HIL testing is an essential step in the verification process of the Model-Based Design (MBD) approach. HIL testing is usually the last step before testing in the field and after Model-In-the-Loop (MIL), Software-In-the-Loop (SIL) or Chipset-In-the-Loop (CIL). This step is critical because it involves all the hardware and software that will be used operationally. HIL simulation can test only a standalone Device-Under-Test (DUT) or, more generally, an entire complex system consisting of multiple DUTs.
In GNSS simulation, the term HIL is generally used to indicate that the GNSS receiver is not tested as a standalone device but integrated with other simulators, equipment, and sensors. In the verification of positioning and navigation systems, there are two types of HIL architectures.
Open-loop architecture: In this architecture, the output of the GNSS receiver (and sensors in general) is not used to control the vehicle’s trajectory. Therefore, it is imposed by the user and not necessarily deterministic since it can be updated in real-time. This may be the case of a flight simulator in which the trajectory is piloted live by the user and sent to the GNSS simulator.

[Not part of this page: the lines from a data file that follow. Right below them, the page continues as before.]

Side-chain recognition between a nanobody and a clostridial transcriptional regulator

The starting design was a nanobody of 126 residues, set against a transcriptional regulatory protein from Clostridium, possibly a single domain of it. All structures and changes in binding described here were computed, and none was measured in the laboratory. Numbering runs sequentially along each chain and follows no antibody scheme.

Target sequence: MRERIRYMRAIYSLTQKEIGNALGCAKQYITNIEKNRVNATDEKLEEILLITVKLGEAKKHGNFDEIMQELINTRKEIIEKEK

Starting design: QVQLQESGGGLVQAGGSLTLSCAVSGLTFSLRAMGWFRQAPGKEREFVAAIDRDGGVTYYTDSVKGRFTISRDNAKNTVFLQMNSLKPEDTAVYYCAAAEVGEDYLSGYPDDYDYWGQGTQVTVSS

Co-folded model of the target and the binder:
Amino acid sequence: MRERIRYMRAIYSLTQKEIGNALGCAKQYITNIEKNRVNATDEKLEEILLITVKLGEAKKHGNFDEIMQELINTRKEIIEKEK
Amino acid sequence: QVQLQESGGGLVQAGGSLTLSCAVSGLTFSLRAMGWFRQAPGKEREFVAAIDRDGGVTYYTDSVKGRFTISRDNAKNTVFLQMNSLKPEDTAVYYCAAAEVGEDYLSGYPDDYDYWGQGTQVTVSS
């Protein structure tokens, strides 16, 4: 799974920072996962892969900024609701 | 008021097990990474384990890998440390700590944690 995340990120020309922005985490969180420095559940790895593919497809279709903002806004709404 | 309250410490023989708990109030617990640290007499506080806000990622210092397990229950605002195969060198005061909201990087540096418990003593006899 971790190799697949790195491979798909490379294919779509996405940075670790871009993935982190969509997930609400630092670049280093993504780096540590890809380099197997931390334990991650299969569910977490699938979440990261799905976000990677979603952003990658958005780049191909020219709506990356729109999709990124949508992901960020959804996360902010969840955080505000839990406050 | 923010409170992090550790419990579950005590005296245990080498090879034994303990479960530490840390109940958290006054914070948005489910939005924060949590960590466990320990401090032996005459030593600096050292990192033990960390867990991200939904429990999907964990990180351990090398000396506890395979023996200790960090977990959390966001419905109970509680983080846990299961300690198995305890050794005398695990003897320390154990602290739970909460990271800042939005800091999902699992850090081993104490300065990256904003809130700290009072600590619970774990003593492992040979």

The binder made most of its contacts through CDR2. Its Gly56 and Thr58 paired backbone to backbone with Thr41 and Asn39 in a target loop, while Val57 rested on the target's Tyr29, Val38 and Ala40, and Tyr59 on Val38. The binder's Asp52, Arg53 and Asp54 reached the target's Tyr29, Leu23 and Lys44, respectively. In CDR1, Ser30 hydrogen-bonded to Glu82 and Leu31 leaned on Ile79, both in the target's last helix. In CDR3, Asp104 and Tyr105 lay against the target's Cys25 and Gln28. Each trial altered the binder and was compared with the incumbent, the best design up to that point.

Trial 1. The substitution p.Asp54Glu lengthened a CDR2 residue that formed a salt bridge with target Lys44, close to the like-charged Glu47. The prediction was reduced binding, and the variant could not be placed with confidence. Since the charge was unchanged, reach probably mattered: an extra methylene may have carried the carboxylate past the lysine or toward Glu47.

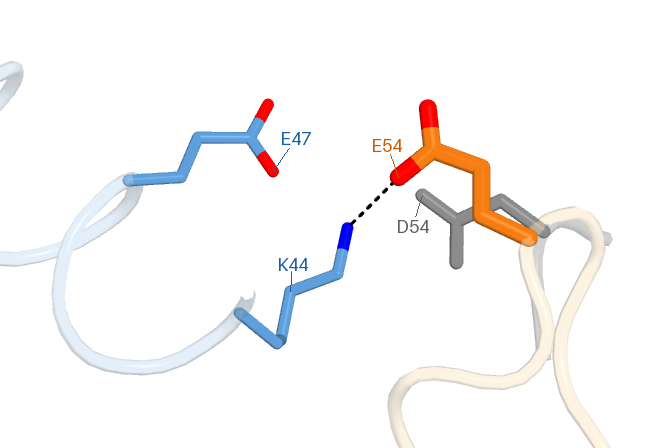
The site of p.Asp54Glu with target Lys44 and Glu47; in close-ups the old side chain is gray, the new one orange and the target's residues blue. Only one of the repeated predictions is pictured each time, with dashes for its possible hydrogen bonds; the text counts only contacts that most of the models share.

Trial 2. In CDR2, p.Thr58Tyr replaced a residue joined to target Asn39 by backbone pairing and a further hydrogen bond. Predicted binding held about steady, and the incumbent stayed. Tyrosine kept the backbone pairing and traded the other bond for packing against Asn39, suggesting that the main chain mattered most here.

Closed-loop architecture: In this architecture, the output of the GNSS receiver (and sensors in general) is used in the navigation algorithms, which update the actuators that control the vehicle. The outputs of the actuators are used to update the vehicle position sent to the GNSS simulator. In this case, the position calculated by the GNSS receiver has a direct impact on the simulated trajectory and consequently on the RF signal broadcasted to the GNSS receiver.

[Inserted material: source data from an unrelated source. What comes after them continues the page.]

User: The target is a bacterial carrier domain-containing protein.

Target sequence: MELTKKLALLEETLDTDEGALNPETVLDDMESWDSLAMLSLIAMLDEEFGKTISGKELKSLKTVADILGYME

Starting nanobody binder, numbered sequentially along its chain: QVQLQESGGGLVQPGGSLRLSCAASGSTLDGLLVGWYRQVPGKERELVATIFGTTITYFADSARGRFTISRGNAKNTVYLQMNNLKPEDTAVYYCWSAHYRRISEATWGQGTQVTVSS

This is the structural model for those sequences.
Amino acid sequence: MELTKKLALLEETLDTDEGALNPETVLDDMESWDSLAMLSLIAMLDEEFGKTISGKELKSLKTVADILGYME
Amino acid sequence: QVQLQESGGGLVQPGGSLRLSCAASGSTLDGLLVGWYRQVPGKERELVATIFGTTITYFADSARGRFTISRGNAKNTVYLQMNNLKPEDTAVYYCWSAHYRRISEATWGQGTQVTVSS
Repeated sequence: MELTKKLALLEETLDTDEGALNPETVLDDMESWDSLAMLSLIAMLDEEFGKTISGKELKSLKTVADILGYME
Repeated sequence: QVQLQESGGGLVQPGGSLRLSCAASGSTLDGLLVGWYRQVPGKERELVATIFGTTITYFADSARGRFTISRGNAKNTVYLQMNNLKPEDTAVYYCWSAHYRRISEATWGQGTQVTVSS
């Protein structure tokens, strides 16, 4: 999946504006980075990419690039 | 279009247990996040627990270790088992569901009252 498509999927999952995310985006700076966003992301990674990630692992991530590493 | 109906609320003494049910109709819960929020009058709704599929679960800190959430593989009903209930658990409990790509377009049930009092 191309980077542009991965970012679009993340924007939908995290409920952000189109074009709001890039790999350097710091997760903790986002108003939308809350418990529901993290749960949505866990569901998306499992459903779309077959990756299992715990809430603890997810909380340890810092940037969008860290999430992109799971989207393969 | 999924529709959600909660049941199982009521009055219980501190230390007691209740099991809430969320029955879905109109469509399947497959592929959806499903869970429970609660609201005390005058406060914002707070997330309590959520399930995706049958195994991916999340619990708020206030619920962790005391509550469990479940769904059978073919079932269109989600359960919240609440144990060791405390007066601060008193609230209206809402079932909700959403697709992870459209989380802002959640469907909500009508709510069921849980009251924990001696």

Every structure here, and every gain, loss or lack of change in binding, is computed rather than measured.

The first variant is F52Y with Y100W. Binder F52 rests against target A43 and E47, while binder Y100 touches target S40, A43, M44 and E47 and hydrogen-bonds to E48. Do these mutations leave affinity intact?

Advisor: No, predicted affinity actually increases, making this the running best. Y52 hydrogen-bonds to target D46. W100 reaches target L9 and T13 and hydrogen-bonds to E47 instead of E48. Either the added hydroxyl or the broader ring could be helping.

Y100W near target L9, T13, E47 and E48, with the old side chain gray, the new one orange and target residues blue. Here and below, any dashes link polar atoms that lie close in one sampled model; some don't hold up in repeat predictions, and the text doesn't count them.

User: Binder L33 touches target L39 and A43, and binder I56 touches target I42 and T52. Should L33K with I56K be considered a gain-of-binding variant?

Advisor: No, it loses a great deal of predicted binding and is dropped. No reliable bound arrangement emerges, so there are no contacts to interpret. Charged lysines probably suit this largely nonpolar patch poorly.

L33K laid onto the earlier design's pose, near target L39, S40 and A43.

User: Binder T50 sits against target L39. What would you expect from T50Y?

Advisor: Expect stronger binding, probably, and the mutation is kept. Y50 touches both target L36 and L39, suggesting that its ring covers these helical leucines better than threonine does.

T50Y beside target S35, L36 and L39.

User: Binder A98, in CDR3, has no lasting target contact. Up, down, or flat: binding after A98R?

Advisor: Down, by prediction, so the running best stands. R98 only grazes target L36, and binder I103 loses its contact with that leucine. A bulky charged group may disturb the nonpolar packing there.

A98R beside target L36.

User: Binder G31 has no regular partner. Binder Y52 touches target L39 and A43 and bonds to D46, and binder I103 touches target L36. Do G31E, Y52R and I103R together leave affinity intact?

Figure 1: Illustration of HIL closed-loop system.
In a closed-loop architecture, the latency of the simulation system is a critical parameter. Any trajectory modification should ideally be reflected immediately on the RF input of the GNSS receiver, as it is in real life.
Because of the number of equipment involved, system engineers often see the implementation of a HIL bench as complex. This complexity is usually due to a synchronization architecture that was poorly designed from the outset. It can be because the data are not correctly (or not at all) timestamped, clock frequencies are not well syntonized, or start times are not aligned (using hardware triggers, for example). At Orolia, thanks to our long expertise in clocks and time servers, we propose our services and equipment to our customers to deploy time architectures that are simple, scalable and modular. For example, the time reference can be provided to all the simulators with modular services (PPS, TTL, IRIG, PTP, NTP, etc.) by a SecureSync equipped with extension cards. Figure 2 below shows an example of using the GSG-8 with a trajectory simulator, all synchronized by a SecureSync time server.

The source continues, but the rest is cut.